Flexion's management will host the company's conference call today at 4:00 p.m. ET. The conference call will be to discuss financial results and provide an update on the business and will be accessible at that time on Flexion's website at www.flexiontherapeutics.com under "Investor/Events & Presentations" or by telephone at 1 (855) 770-0022 (Domestic) or 1 (908) 982-4677 (International). A replay of the webcast will be available on the Flexion Therapeutics website for 30 days after the conference call. For more information please visit www.flexiontherapeutics.com.

Forward-Looking Statements

Statements in this press release regarding matters that are not historical facts, including statements relating to the future of Flexion, its ongoing development of its product candidates, its expected cash runway and anticipated clinical and other milestones (including the timing of such milestones), are forward-looking statements. These forward-looking statements are based on management's expectations and assumptions as of the date of this press release and are subject to numerous risks and uncertainties, which could cause actual results to differ materially from those expressed or implied by such statements.
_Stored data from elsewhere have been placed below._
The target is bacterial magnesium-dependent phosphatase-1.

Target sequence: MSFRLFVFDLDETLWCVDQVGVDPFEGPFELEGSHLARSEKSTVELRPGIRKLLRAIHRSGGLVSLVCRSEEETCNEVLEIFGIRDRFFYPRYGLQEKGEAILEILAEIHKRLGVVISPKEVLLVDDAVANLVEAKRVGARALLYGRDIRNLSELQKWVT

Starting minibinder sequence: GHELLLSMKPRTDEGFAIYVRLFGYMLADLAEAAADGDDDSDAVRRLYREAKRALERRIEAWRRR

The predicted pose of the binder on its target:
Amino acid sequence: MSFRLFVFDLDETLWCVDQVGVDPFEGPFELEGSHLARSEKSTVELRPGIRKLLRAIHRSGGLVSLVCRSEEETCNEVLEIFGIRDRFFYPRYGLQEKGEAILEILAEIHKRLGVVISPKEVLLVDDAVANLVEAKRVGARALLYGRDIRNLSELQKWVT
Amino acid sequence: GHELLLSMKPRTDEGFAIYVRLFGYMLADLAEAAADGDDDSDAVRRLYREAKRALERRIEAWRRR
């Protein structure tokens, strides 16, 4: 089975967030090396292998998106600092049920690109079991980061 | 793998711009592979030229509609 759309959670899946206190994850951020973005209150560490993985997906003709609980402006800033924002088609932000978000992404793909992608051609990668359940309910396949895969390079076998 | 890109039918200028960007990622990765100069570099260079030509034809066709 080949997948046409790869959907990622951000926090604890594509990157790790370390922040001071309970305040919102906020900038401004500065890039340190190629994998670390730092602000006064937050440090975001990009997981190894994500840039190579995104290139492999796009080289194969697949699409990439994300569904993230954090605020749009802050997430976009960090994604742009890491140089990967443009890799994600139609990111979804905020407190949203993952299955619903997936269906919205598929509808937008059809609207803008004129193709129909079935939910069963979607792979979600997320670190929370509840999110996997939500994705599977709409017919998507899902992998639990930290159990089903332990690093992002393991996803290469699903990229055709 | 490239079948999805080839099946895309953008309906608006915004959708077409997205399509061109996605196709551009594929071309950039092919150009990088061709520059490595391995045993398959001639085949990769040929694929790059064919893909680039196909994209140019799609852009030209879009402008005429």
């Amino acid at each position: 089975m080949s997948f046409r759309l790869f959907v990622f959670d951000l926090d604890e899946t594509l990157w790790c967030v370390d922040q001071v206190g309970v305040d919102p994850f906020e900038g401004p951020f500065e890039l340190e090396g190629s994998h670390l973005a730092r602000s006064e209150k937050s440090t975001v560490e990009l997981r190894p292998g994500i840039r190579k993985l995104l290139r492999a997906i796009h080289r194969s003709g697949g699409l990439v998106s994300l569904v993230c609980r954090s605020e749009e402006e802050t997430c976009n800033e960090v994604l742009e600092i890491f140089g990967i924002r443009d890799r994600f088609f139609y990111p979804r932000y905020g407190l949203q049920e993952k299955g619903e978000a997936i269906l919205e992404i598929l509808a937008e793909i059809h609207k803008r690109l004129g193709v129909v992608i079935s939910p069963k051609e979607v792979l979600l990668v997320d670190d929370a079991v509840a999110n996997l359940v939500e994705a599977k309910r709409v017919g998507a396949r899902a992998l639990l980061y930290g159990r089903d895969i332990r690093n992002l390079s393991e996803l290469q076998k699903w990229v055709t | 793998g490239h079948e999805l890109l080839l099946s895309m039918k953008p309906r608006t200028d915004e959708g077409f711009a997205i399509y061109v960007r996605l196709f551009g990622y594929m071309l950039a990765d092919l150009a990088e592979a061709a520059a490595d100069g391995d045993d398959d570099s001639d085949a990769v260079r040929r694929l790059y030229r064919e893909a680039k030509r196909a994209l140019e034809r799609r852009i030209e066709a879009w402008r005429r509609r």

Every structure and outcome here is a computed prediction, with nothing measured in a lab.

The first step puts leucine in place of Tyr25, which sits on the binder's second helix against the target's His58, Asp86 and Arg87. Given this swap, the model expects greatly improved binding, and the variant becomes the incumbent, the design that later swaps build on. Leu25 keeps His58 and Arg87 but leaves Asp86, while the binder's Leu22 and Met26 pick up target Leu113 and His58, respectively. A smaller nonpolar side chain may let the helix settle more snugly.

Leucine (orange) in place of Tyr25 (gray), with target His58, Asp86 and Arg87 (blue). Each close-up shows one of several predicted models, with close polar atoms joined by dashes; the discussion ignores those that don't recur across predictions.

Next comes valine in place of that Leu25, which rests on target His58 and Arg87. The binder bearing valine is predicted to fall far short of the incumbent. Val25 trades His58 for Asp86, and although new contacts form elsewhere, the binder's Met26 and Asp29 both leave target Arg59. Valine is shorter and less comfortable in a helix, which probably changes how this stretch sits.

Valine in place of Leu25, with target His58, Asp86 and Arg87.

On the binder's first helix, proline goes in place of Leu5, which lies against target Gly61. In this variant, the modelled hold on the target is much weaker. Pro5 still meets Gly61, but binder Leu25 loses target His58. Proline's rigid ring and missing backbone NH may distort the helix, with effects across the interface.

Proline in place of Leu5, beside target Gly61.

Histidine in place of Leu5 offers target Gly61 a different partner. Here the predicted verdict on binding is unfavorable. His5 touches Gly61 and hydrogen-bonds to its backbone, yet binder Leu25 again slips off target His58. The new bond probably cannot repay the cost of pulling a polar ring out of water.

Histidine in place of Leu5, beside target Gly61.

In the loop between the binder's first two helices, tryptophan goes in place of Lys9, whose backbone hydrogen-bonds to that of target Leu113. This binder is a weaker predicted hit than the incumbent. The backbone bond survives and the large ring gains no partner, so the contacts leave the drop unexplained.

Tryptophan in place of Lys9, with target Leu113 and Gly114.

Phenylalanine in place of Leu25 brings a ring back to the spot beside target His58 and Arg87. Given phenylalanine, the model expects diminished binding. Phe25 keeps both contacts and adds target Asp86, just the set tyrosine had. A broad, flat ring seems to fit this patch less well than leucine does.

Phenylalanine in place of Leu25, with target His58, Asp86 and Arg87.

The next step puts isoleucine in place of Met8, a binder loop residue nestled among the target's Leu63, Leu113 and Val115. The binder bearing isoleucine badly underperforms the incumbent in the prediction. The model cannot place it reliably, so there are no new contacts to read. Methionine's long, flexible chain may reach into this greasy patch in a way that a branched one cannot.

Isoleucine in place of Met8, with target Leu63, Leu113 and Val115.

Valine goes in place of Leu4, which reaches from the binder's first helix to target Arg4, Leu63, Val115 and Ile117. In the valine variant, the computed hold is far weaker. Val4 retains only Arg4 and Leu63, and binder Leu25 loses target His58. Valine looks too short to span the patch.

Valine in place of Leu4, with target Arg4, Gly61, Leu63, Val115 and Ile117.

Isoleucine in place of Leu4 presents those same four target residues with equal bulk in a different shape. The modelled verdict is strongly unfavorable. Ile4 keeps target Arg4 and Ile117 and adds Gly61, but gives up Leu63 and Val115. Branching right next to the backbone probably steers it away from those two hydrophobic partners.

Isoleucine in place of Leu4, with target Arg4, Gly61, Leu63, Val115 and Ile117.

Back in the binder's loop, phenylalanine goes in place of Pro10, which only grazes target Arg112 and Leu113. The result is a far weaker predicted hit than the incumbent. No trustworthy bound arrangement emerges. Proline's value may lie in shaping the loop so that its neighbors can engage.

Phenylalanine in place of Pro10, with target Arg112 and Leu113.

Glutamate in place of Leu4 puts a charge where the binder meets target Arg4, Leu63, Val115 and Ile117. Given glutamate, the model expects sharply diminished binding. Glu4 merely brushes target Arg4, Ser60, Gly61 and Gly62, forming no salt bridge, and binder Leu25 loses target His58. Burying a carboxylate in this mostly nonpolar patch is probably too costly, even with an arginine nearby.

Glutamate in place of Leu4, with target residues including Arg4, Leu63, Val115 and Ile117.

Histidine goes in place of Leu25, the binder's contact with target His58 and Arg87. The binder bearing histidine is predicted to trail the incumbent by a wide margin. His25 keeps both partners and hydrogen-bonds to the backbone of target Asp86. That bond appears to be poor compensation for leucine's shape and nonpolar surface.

These risks and uncertainties include, without limitation, risks associated with the process of discovering, developing and obtaining regulatory approval for drugs that are safe and effective for use as human therapeutics, risks associated with the commercialization of such drugs, the fact that we rely on third parties to manufacture and conduct the clinical trials of our product candidates, which could delay or limit their future development or regulatory approval, the fact that we will require additional capital, including prior to completing Phase 3 development of, filing for regulatory approval for, or commercializing, FX006 or any of our other product candidates and may be unable to obtain such additional capital in sufficient amounts or on terms acceptable to us, and other risks and uncertainties described in Flexion's filings with the Securities and Exchange Commission (SEC), including under the heading "Risk Factors" in Flexion's Annual Report on Form 10-K for the year ended December 31, 2013. You are encouraged to read our filings with the SEC, available at www.sec.gov, for a discussion of these and other risks and uncertainties. The forward-looking statements in this press release speak only as of the date of this press release, and we undertake no obligation to update or revise any of the statements.